Published online Dec 21, 2020. doi: 10.3748/wjg.v26.i47.7538
Peer-review started: July 27, 2020
First decision: September 30, 2020
Revised: October 12, 2020
Accepted: November 29, 2020
Article in press: November 29, 2020
Published online: December 21, 2020
Seeking potentially novel blood markers of liver fibrosis and steatosis is constantly of crucial importance. Despite a growing number of studies in this field of hepatology, a certain role of hematological indices in the course of liver disorders has not been fully elucidated, yet.
To evaluate a diagnostic accuracy of neutrophil-to-lymphocyte ratio (NLR), platelet-to-lymphocyte ratio (PLR) and mean platelet volume-to-platelet-ratio (MPR) in the course of alcoholic liver cirrhosis (ALC) and nonalcoholic fatty liver disease (NAFLD).

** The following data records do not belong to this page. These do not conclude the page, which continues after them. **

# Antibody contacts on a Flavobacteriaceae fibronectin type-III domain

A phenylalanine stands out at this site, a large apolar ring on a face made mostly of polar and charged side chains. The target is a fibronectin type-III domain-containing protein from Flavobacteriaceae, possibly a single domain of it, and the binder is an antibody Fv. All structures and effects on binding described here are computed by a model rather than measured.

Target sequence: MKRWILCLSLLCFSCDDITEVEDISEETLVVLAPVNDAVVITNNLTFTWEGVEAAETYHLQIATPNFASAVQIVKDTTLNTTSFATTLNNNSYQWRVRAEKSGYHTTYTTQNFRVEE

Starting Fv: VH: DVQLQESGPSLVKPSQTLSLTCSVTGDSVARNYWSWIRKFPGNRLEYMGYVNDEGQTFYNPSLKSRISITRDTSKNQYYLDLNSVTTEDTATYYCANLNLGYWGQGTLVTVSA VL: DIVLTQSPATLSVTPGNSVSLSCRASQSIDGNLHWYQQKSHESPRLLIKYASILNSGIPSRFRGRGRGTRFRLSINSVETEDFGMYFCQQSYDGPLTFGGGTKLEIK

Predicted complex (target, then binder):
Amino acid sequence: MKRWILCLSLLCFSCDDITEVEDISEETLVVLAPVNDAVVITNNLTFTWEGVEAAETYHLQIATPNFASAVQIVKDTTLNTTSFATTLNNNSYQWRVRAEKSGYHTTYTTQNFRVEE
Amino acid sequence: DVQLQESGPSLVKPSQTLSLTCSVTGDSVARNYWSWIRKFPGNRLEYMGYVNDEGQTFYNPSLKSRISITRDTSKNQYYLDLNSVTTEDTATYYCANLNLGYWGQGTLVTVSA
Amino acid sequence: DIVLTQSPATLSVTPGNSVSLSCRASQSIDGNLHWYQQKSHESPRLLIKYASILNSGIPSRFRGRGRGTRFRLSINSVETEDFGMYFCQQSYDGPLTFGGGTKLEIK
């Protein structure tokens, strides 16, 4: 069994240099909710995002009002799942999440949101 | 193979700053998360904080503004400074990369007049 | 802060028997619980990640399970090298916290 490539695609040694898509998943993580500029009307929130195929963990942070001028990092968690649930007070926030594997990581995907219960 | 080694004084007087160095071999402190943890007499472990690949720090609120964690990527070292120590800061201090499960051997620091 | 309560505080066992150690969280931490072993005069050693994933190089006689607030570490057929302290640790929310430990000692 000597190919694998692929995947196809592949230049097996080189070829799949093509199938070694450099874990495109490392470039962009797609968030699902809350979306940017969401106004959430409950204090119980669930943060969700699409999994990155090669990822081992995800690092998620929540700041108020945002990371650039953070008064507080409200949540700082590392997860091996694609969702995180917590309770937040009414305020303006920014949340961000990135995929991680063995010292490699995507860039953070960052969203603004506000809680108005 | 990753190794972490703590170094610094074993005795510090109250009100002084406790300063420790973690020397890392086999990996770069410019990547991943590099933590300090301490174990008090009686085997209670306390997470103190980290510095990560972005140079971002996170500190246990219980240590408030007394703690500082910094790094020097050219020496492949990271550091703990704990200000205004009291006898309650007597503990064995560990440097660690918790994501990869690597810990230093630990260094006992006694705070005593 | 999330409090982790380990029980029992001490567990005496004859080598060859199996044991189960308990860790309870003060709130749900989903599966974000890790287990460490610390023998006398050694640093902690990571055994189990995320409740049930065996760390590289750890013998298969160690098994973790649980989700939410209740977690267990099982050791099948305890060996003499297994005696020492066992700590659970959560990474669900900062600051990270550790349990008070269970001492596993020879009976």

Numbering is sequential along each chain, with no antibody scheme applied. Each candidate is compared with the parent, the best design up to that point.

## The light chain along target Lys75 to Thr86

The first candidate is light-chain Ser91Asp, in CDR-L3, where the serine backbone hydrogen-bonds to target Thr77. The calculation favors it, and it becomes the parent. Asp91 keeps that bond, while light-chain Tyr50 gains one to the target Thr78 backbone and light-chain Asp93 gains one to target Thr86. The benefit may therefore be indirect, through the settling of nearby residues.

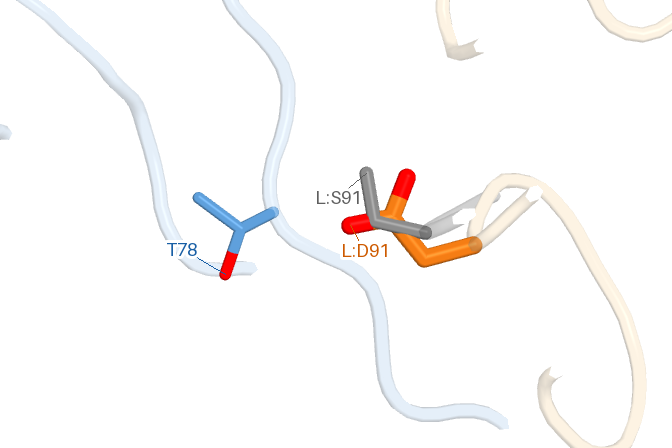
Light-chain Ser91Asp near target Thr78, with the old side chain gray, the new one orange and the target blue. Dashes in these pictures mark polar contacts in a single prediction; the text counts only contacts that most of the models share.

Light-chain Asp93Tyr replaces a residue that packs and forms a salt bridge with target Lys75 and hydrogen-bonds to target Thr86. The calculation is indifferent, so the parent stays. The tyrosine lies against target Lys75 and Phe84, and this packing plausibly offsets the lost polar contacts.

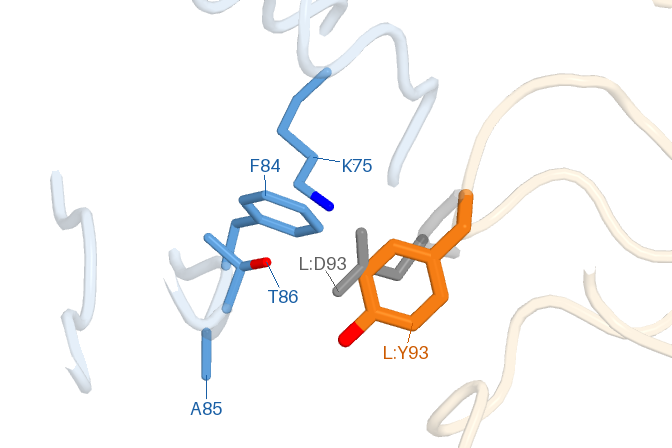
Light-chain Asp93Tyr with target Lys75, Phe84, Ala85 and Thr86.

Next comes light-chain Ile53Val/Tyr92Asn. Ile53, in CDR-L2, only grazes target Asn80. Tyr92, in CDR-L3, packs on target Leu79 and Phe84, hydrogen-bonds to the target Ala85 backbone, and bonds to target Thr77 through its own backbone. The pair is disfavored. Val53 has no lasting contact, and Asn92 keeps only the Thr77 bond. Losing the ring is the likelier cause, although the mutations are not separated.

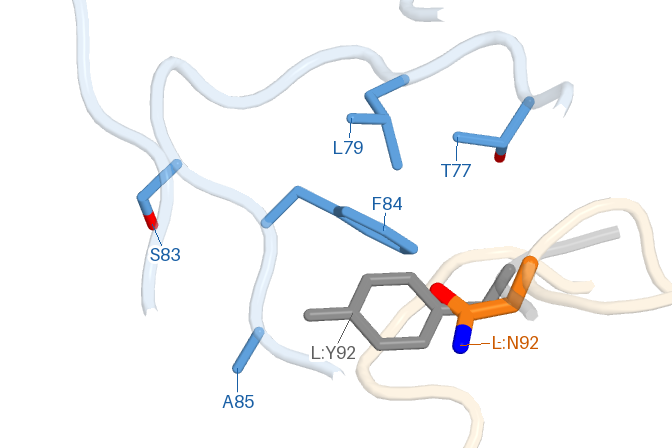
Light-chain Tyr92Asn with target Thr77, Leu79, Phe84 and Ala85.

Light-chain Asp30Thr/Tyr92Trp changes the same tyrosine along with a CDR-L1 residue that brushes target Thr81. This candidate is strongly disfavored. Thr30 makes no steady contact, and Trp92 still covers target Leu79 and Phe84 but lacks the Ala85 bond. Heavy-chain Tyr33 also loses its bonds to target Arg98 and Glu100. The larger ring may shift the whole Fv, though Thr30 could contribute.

One hundred forty-two patients with ALC, 92 with NAFLD and 68 persons in control group were enrolled in the study. Hematological indices (NLR, PLR and MPR), indirect and direct markers of liver fibrosis (aspartate transaminase to alkaline transaminase ratio, aspartate transaminase to platelet ratio index, fibrosis-4, gamma-glutamyl transpeptidase to platelet ratio, procollagen I carboxyterminal propeptide, procollagen III aminoterminal propeptide, transforming growth factor-α, platelet-derived growth factor AB, laminin) were measured in each person. Model for end-stage liver disease (MELD) score in ALC group and NAFLD fibrosis score together with BARD score were calculated in NAFLD patients. Receiver operating characteristic (ROC) curves and area under the curve (AUC) values were applied to assess the sensitivity and specificity of examined markers and to evaluate proposed cut-offs of measured indices in the course of ALC and NAFLD.
MPR and NLR values in ALC patients were significantly higher in comparison to control group; PLR level was significantly lower. MPR and PLR correlated with assessed indirect and direct markers of liver fibrosis. MPR, NLR and PLR correlated with MELD score. NLR level in NAFLD patients was significantly higher in comparison to controls. MPR correlated with indirect markers of liver fibrosis and NAFLD fibrosis score. AUC values and proposed cut-offs for NLR, PLR and MPR in ALC patients were: 0.821 (> 2.227), 0.675 (< 70.445) and 0.929 (> 0.048), respectively. AUC values and proposed cut-offs for NLR, PLR and MPR in NAFLD group were: 0.725 (> 2.034), 0.528 (> 97.101) and 0.547 (> 0.038), respectively.
Hematological markers are inseparably connected with serological indices of liver fibrosis in ALC and NAFLD patients. MPR and NLR turned out to be the most powerful parameters in ALC patients.
Core Tip: Neutrophil-to-lymphocyte ratio (NLR), platelet-to-lymphocyte ratio (PLR) and mean platelet volume-to-platelet-ratio (MPR) seem to be unexplored in Polish population of patients with alcoholic liver cirrhosis (ALC) and non-alcoholic fatty liver disease (NAFLD). What is more, according to available literature, relationships between NLR, MPR, PLR and serological (indirect and indirect) markers of liver fibrosis have never been investigated in a single study, yet. We found MPR to be a parameter with high diagnostic accuracy in the course ALC, correlating with model for end-stage liver disease score and serological markers of liver fibrosis. Hematological indices should be considered as potential tools in the noninvasive diagnostics in hepatology.